Robert Shelton's most enduring claim to fame was that he launched the career of a then-unknown twenty-year-old folk singer named Bob Dylan. Dylan was performing at Gerde's Folk City in Greenwich Village the ne-plus-ultra of New York City folk venues opening for a bluegrass act called the Greenbriar Boys. Shelton's positive review brought intense critical attention to Dylan followed by a Columbia recording contract and a Peter Paul & Mary cover of Blowin' in the Wind.
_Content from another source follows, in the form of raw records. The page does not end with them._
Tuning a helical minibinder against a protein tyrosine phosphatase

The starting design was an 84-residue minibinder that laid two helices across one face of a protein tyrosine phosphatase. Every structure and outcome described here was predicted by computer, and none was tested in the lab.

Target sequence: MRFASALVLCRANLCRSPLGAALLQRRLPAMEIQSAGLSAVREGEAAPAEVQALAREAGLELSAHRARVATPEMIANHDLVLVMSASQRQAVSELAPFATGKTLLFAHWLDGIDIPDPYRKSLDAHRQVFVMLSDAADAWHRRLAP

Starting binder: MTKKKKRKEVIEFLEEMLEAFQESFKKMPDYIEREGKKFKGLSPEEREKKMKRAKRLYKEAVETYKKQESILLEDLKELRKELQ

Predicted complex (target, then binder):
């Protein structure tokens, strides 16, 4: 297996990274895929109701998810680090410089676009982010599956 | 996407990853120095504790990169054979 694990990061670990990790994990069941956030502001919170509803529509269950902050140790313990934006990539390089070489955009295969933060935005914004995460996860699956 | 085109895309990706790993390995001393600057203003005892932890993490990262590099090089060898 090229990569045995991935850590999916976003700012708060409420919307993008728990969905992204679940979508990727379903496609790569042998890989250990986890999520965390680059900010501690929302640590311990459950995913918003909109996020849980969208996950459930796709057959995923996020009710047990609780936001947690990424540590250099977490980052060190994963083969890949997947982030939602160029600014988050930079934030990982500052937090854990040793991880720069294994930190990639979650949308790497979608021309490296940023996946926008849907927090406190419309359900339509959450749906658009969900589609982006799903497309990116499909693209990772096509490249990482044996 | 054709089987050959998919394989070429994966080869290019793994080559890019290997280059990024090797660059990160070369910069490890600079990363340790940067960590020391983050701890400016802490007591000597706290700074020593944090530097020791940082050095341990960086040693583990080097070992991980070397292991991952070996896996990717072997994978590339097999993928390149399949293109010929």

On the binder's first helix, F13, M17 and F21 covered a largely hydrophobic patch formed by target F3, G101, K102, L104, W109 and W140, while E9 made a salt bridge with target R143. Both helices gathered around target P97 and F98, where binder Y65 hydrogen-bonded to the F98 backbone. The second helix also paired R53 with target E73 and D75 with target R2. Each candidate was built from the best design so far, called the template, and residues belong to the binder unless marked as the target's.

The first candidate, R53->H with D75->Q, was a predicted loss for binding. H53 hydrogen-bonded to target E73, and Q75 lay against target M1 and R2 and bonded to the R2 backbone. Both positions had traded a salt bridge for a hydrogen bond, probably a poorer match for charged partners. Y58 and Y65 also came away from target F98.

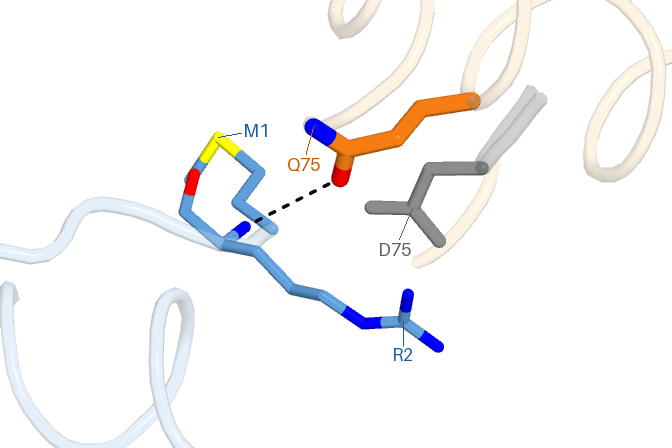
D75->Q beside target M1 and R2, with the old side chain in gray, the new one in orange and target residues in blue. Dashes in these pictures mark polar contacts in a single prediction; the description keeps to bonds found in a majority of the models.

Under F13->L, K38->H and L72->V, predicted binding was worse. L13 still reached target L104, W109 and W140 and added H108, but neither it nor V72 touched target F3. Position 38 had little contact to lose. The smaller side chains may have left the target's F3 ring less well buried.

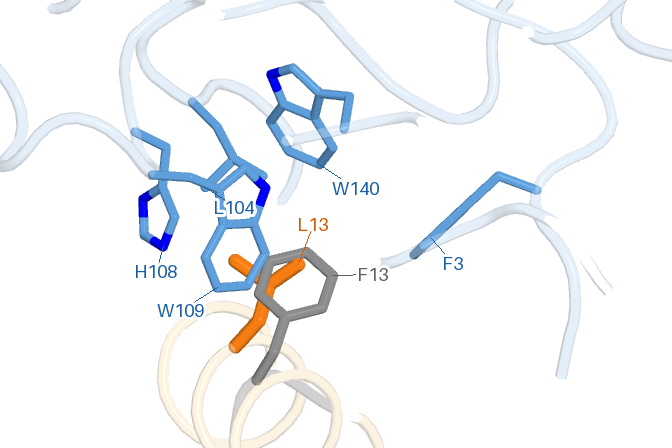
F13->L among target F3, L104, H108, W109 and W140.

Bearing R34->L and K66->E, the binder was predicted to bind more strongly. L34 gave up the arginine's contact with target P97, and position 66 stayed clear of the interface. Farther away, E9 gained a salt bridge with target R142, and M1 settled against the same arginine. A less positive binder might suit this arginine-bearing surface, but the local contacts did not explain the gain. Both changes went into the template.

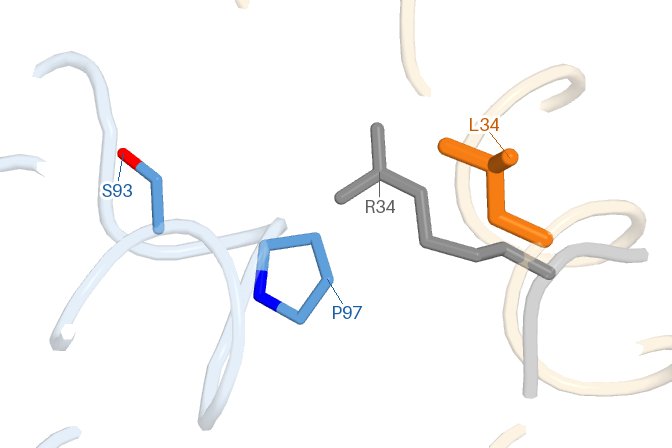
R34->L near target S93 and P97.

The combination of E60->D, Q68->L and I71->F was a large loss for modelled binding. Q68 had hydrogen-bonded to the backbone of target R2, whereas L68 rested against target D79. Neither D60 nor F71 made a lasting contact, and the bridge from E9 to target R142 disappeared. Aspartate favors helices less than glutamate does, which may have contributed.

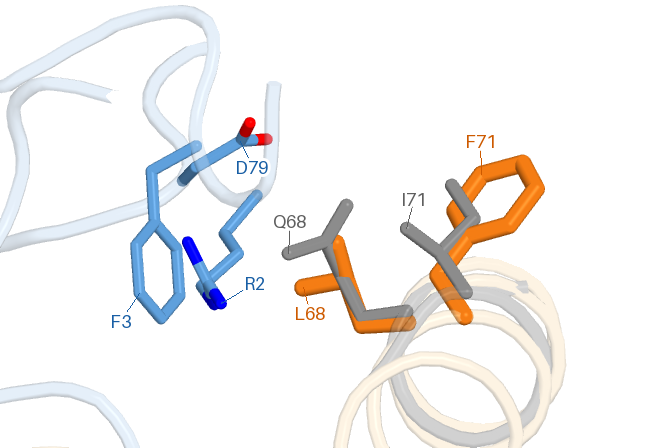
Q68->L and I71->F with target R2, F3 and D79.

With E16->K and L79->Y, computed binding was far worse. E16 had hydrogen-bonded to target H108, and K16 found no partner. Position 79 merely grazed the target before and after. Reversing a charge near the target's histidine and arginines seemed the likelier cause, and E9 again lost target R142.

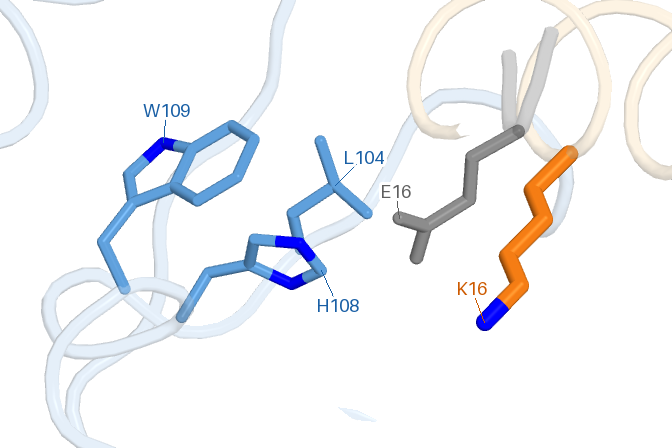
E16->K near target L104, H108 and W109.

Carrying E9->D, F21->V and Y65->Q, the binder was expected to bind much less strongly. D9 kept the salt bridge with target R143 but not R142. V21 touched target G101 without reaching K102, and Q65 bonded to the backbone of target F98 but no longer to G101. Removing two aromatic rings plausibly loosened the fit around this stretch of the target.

Shelton was born and raised in Chicago, Illinois, He served in US Army in France in 1944-45 and then attended the School of Journalism at Northwestern University. He moved to New York in the 1950s, joining the staff of the New York Times not long after. For a decade from 1958 to 1968, Shelton reviewed music in particular folk music, but also pop and country becoming a good friend of many of the artists and extending his influence beyond the pages of the Times. (His other work included writing the programs at the Newport Folk Festival.)
Shelton spent decades writing and rewriting his Dylan opus, "No Direction Home", published in 1986. Other books include "Electric Muse: The Story Of Folk Into Rock" and "The Face of Folk Music".
In 1982 Shelton moved to Brighton, England, where he wrote for a number of publications mostly about film up to the time of his death.